(Records excerpted from a collection)
+ + + +

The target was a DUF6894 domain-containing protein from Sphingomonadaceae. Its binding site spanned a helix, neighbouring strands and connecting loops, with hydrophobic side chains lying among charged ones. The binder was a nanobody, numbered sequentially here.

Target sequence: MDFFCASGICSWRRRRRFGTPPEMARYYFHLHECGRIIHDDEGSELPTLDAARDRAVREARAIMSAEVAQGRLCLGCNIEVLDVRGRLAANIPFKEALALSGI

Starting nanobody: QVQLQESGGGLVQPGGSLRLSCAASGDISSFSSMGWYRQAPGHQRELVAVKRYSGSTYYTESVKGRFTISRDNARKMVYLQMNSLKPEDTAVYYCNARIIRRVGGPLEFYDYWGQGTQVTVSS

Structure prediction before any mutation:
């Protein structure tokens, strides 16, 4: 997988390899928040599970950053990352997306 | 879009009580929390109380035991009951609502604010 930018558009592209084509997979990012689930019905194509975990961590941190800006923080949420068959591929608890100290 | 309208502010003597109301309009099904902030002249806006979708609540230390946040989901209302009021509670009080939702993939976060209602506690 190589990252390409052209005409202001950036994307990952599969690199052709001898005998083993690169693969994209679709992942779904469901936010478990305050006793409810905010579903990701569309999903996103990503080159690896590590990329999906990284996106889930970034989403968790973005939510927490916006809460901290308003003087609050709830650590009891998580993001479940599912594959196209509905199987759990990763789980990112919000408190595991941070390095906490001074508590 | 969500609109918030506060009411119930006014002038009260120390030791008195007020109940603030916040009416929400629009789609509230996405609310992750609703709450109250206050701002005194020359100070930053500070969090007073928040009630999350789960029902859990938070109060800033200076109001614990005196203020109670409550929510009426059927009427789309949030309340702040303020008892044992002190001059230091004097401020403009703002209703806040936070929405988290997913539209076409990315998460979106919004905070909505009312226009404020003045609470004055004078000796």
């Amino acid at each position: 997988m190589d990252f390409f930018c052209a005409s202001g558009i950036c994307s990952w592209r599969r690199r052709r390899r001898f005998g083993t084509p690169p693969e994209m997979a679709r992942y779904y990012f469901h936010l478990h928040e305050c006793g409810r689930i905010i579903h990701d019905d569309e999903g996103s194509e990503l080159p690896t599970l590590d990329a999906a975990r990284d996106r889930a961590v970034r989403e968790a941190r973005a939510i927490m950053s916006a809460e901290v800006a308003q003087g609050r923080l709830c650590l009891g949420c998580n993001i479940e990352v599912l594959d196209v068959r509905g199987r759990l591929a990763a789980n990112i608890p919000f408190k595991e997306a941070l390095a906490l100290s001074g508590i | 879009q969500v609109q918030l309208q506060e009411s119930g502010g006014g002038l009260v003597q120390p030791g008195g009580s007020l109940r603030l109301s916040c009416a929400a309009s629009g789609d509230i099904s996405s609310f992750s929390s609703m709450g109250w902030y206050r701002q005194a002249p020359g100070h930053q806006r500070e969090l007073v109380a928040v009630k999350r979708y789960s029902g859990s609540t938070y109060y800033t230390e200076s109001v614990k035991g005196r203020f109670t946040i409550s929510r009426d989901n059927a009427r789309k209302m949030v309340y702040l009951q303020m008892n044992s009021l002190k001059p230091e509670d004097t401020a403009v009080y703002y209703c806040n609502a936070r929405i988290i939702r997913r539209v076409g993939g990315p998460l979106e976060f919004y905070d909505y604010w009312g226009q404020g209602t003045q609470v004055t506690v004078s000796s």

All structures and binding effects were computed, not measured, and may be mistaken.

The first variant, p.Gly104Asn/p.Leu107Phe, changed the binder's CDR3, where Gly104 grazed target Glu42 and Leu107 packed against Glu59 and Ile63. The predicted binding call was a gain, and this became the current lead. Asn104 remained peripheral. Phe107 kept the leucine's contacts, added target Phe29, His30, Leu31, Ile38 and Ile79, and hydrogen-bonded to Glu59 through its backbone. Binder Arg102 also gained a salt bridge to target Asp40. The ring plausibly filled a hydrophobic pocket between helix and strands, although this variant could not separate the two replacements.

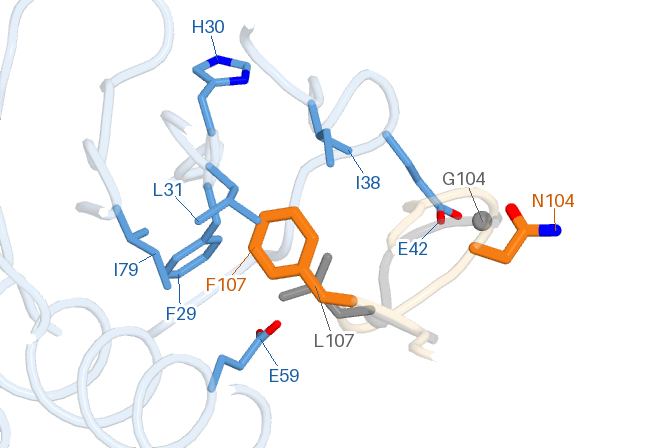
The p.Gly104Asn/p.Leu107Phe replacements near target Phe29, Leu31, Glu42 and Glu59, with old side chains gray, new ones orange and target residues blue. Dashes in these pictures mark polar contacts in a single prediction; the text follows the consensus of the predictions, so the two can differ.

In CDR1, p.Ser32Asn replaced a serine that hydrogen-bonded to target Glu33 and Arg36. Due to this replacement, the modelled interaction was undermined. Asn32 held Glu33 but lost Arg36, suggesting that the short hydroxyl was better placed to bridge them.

+ + + +

> [Required action] Word for word, restate the data above from its first line down to and including the line with "Structure prediction before".

> [Task solution]
The target was a DUF6894 domain-containing protein from Sphingomonadaceae. Its binding site spanned a helix, neighbouring strands and connecting loops, with hydrophobic side chains lying among charged ones. The binder was a nanobody, numbered sequentially here.

Target sequence: MDFFCASGICSWRRRRRFGTPPEMARYYFHLHECGRIIHDDEGSELPTLDAARDRAVREARAIMSAEVAQGRLCLGCNIEVLDVRGRLAANIPFKEALALSGI

Starting nanobody: QVQLQESGGGLVQPGGSLRLSCAASGDISSFSSMGWYRQAPGHQRELVAVKRYSGSTYYTESVKGRFTISRDNARKMVYLQMNSLKPEDTAVYYCNARIIRRVGGPLEFYDYWGQGTQVTVSS

Structure prediction before any mutation:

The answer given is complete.